**TASK TO CARRY OUT**
Drop every image and restate the entries below word for word.

**EXTRACTED DATA**
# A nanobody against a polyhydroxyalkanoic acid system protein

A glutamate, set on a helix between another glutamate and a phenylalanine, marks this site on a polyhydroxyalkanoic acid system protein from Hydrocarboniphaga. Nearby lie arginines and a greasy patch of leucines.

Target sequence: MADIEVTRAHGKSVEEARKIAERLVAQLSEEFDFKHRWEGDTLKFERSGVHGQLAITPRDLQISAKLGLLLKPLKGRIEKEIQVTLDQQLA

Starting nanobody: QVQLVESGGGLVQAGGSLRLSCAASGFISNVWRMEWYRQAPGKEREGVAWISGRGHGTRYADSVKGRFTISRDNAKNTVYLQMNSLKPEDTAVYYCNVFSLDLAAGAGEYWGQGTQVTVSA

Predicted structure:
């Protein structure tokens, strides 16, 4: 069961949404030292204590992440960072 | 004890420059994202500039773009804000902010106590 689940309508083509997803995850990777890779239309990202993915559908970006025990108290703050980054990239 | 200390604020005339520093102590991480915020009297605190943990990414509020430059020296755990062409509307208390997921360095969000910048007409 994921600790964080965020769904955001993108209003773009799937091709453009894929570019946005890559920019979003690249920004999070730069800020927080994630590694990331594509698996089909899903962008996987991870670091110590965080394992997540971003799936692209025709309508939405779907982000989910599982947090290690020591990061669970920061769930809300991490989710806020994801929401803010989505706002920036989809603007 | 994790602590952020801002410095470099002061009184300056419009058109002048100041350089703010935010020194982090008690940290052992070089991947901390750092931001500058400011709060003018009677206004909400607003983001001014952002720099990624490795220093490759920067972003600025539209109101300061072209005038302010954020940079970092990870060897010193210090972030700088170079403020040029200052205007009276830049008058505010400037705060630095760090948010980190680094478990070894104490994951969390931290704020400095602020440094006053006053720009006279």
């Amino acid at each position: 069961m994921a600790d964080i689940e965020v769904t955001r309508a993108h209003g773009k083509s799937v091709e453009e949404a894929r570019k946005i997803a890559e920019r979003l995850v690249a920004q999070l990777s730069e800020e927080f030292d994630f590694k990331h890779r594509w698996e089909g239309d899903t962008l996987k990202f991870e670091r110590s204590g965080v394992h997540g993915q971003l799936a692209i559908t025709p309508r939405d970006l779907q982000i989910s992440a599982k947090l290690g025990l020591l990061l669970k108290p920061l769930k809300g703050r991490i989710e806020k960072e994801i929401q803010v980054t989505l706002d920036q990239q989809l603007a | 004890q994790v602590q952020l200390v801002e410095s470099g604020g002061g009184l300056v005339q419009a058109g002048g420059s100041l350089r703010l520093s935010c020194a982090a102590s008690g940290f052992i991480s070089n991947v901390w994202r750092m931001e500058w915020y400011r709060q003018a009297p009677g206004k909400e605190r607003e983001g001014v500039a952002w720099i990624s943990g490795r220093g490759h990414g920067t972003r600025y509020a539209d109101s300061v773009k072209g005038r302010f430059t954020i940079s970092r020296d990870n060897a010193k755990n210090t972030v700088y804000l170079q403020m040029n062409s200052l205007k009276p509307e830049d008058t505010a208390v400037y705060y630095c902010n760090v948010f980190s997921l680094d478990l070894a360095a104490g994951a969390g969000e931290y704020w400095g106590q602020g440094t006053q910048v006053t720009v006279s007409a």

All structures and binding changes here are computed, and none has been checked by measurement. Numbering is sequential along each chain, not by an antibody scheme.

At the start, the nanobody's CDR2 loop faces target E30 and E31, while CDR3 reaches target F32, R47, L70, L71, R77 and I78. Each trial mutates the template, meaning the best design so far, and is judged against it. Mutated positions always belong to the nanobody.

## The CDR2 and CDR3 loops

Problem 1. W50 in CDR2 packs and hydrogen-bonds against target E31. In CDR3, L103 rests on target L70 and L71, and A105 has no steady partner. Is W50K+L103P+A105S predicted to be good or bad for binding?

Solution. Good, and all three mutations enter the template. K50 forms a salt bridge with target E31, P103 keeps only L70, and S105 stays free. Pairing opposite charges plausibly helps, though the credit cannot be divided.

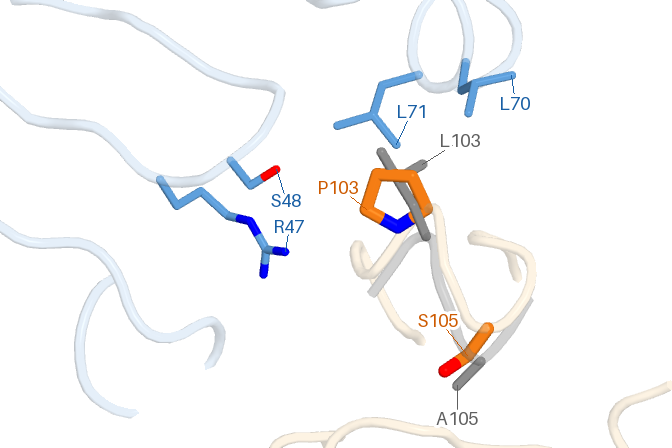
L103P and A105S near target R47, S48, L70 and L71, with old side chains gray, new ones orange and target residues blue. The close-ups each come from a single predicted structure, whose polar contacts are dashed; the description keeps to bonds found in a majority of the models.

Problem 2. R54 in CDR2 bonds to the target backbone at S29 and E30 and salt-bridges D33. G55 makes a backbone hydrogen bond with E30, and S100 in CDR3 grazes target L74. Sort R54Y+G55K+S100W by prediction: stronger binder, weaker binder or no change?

**OUTPUT FOR THIS TASK**
# A nanobody against a polyhydroxyalkanoic acid system protein

A glutamate, set on a helix between another glutamate and a phenylalanine, marks this site on a polyhydroxyalkanoic acid system protein from Hydrocarboniphaga. Nearby lie arginines and a greasy patch of leucines.

Target sequence: MADIEVTRAHGKSVEEARKIAERLVAQLSEEFDFKHRWEGDTLKFERSGVHGQLAITPRDLQISAKLGLLLKPLKGRIEKEIQVTLDQQLA

Starting nanobody: QVQLVESGGGLVQAGGSLRLSCAASGFISNVWRMEWYRQAPGKEREGVAWISGRGHGTRYADSVKGRFTISRDNAKNTVYLQMNSLKPEDTAVYYCNVFSLDLAAGAGEYWGQGTQVTVSA

Predicted structure:
């Protein structure tokens, strides 16, 4: 069961949404030292204590992440960072 | 004890420059994202500039773009804000902010106590 689940309508083509997803995850990777890779239309990202993915559908970006025990108290703050980054990239 | 200390604020005339520093102590991480915020009297605190943990990414509020430059020296755990062409509307208390997921360095969000910048007409 994921600790964080965020769904955001993108209003773009799937091709453009894929570019946005890559920019979003690249920004999070730069800020927080994630590694990331594509698996089909899903962008996987991870670091110590965080394992997540971003799936692209025709309508939405779907982000989910599982947090290690020591990061669970920061769930809300991490989710806020994801929401803010989505706002920036989809603007 | 994790602590952020801002410095470099002061009184300056419009058109002048100041350089703010935010020194982090008690940290052992070089991947901390750092931001500058400011709060003018009677206004909400607003983001001014952002720099990624490795220093490759920067972003600025539209109101300061072209005038302010954020940079970092990870060897010193210090972030700088170079403020040029200052205007009276830049008058505010400037705060630095760090948010980190680094478990070894104490994951969390931290704020400095602020440094006053006053720009006279």
């Amino acid at each position: 069961m994921a600790d964080i689940e965020v769904t955001r309508a993108h209003g773009k083509s799937v091709e453009e949404a894929r570019k946005i997803a890559e920019r979003l995850v690249a920004q999070l990777s730069e800020e927080f030292d994630f590694k990331h890779r594509w698996e089909g239309d899903t962008l996987k990202f991870e670091r110590s204590g965080v394992h997540g993915q971003l799936a692209i559908t025709p309508r939405d970006l779907q982000i989910s992440a599982k947090l290690g025990l020591l990061l669970k108290p920061l769930k809300g703050r991490i989710e806020k960072e994801i929401q803010v980054t989505l706002d920036q990239q989809l603007a | 004890q994790v602590q952020l200390v801002e410095s470099g604020g002061g009184l300056v005339q419009a058109g002048g420059s100041l350089r703010l520093s935010c020194a982090a102590s008690g940290f052992i991480s070089n991947v901390w994202r750092m931001e500058w915020y400011r709060q003018a009297p009677g206004k909400e605190r607003e983001g001014v500039a952002w720099i990624s943990g490795r220093g490759h990414g920067t972003r600025y509020a539209d109101s300061v773009k072209g005038r302010f430059t954020i940079s970092r020296d990870n060897a010193k755990n210090t972030v700088y804000l170079q403020m040029n062409s200052l205007k009276p509307e830049d008058t505010a208390v400037y705060y630095c902010n760090v948010f980190s997921l680094d478990l070894a360095a104490g994951a969390g969000e931290y704020w400095g106590q602020g440094t006053q910048v006053t720009v006279s007409a």

All structures and binding changes here are computed, and none has been checked by measurement. Numbering is sequential along each chain, not by an antibody scheme.

At the start, the nanobody's CDR2 loop faces target E30 and E31, while CDR3 reaches target F32, R47, L70, L71, R77 and I78. Each trial mutates the template, meaning the best design so far, and is judged against it. Mutated positions always belong to the nanobody.

## The CDR2 and CDR3 loops

Problem 1. W50 in CDR2 packs and hydrogen-bonds against target E31. In CDR3, L103 rests on target L70 and L71, and A105 has no steady partner. Is W50K+L103P+A105S predicted to be good or bad for binding?

Solution. Good, and all three mutations enter the template. K50 forms a salt bridge with target E31, P103 keeps only L70, and S105 stays free. Pairing opposite charges plausibly helps, though the credit cannot be divided.

L103P and A105S near target R47, S48, L70 and L71, with old side chains gray, new ones orange and target residues blue. The close-ups each come from a single predicted structure, whose polar contacts are dashed; the description keeps to bonds found in a majority of the models.

Problem 2. R54 in CDR2 bonds to the target backbone at S29 and E30 and salt-bridges D33. G55 makes a backbone hydrogen bond with E30, and S100 in CDR3 grazes target L74. Sort R54Y+G55K+S100W by prediction: stronger binder, weaker binder or no change?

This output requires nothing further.